個人事業主として開業したけれど、確定申告のやり方が分からない…そんな不安を抱えている方は少なくありません。初めての確定申告は複雑に思えますが、手順を押さえれば誰でもスムーズに完了できます。この記事では、2024年に提出する確定申告の具体的なやり方を、必要書類から提出方法まで初心者向けに徹底解説します。
個人事業主が確定申告をする理由と期限
個人事業主は、1年間の事業所得を自ら計算して税務署に申告する義務があります。会社員時代は会社が年末調整をしてくれましたが、独立後は自分で所得税を確定させる必要があるのです。
確定申告が必要な人
- 事業所得がある個人事業主・フリーランス
- 年間所得が基礎控除額(48万円)を超える人
- 青色申告の承認を受けている人(所得の有無にかかわらず申告が推奨されます)
- 消費税の課税事業者(別途消費税申告も必要)
2024年提出分の申告期限
令和5年分(2023年1月1日〜12月31日)の所得に対する確定申告は、2024年2月16日(金)〜3月15日(金)が提出期限です。この期間内に前年1年間の所得を申告し、納税します。期限を過ぎると延滞税や無申告加算税が課される可能性があるため注意が必要です。
青色申告と白色申告の違いと選び方
個人事業主の確定申告には「青色申告」と「白色申告」の2種類があります。それぞれメリット・デメリットがあり、事業規模や記帳能力に応じて選択します。
| 項目 | 青色申告 | 白色申告 |
|---|---|---|
| 事前届出 | 必要(開業から2ヶ月以内または3月15日まで) | 不要 |
| 特別控除 | 最大65万円または55万円、10万円 | なし |
| 記帳方法 | 複式簿記(65万円控除の場合) | 簡易な記帳 |
| 赤字の繰越 | 3年間繰越可能 | 不可 |
| 家族への給与 | 専従者給与として全額経費化可能 | 専従者控除(配偶者86万円、その他50万円) |
| 30万円未満の資産 | 一括経費計上可能(年間300万円まで) | 減価償却が必要 |
どちらを選ぶべきか
青色申告がおすすめの人:年間所得が300万円以上ある、節税メリットを最大化したい、会計ソフトを利用できる方。最大65万円の特別控除は大きな節税効果があります。

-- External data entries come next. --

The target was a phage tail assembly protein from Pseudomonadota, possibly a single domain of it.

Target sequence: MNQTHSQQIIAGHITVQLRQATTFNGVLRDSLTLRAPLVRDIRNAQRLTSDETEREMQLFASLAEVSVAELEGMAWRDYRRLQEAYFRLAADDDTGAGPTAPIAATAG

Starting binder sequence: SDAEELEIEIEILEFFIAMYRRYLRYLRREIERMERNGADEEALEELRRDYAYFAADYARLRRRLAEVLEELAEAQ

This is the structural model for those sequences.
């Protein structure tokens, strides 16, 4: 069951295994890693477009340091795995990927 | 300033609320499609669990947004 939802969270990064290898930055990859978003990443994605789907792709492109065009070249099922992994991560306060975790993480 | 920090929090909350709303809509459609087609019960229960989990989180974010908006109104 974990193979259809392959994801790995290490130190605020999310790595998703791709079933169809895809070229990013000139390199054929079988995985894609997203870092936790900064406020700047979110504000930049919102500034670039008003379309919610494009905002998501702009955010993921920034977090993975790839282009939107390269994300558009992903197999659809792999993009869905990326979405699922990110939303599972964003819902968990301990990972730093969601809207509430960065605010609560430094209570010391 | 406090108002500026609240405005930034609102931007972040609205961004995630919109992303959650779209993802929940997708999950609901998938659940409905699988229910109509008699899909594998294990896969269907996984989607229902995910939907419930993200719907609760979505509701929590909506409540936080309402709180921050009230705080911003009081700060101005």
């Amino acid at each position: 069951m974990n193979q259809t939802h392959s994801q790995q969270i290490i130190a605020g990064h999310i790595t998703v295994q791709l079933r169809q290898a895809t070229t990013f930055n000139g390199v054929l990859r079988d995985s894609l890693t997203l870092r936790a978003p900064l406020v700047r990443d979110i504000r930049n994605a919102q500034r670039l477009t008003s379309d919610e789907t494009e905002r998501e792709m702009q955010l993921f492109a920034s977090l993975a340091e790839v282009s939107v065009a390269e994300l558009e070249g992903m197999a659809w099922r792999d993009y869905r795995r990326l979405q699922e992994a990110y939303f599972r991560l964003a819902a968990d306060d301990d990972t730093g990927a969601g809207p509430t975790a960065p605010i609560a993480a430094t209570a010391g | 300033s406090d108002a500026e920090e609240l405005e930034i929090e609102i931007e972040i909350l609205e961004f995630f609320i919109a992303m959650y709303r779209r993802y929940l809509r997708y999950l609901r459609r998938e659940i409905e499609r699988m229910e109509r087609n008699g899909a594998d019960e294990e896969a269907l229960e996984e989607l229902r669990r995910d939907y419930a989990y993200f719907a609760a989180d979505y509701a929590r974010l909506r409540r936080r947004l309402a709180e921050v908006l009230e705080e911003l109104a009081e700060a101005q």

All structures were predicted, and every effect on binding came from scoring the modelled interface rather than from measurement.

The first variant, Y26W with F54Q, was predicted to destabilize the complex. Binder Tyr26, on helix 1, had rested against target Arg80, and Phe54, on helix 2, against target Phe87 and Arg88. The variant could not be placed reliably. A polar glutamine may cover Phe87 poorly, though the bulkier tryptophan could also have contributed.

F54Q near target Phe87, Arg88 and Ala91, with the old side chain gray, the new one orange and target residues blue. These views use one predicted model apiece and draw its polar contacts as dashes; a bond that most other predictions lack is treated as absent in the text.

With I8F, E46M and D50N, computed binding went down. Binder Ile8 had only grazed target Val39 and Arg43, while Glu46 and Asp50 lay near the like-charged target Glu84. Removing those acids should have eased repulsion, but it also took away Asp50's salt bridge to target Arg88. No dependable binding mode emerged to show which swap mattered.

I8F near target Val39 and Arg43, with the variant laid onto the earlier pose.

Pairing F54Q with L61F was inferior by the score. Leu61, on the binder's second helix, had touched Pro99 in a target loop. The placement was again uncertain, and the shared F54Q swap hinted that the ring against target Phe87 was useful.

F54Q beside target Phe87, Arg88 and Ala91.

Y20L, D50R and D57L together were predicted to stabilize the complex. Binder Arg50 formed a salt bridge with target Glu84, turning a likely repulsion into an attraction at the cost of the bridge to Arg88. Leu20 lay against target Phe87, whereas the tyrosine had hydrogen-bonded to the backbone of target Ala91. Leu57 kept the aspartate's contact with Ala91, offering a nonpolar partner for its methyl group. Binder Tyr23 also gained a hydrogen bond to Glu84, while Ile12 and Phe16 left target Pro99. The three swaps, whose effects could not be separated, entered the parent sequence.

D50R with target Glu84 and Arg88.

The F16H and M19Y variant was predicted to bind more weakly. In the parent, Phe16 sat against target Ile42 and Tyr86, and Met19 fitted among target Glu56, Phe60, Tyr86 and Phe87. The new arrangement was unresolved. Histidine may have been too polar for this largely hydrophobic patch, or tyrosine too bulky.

白色申告がおすすめの人:事業を始めたばかりで所得が少ない、記帳に時間をかけられない方。ただし、現在は白色申告でも記帳義務があるため、会計ソフトを使えば青色申告のハードルも高くありません。
確定申告に必要な書類と事前準備
スムーズに確定申告を進めるには、事前に必要書類を揃えておくことが重要です。提出直前に慌てないよう、日頃から書類を整理しておきましょう。
必ず必要な書類
- 確定申告書(第一表・第二表):税務署で入手またはe-Taxで作成
- 青色申告決算書または収支内訳書:1年間の収支をまとめた書類
- 本人確認書類:マイナンバーカードまたは通知カード+身分証明書
- 銀行口座情報:還付金の振込先または納税用
控除を受けるために必要な書類
- 社会保険料控除:国民健康保険、国民年金の支払証明書
- 生命保険料控除:保険会社からの控除証明書
- 医療費控除:医療費の領収書または医療費控除の明細書
- 小規模企業共済等掛金控除:iDeCoなどの掛金証明書
- 寄附金控除:ふるさと納税の受領証明書
事業に関する書類
- 売上台帳・請求書・領収書
- 経費の領収書・レシート
- 通帳のコピーまたは取引明細
- クレジットカードの利用明細
- 固定資産台帳(10万円以上の資産を購入した場合)
これらの書類は、7年間の保存義務があります(白色申告の場合は一部5年間)。税務調査に備えて、年度ごとにファイリングしておくことをおすすめします。
確定申告の具体的な手順【ステップ別解説】
ここでは、会計屋.comが推奨する確定申告の標準的な流れを、ステップごとに解説します。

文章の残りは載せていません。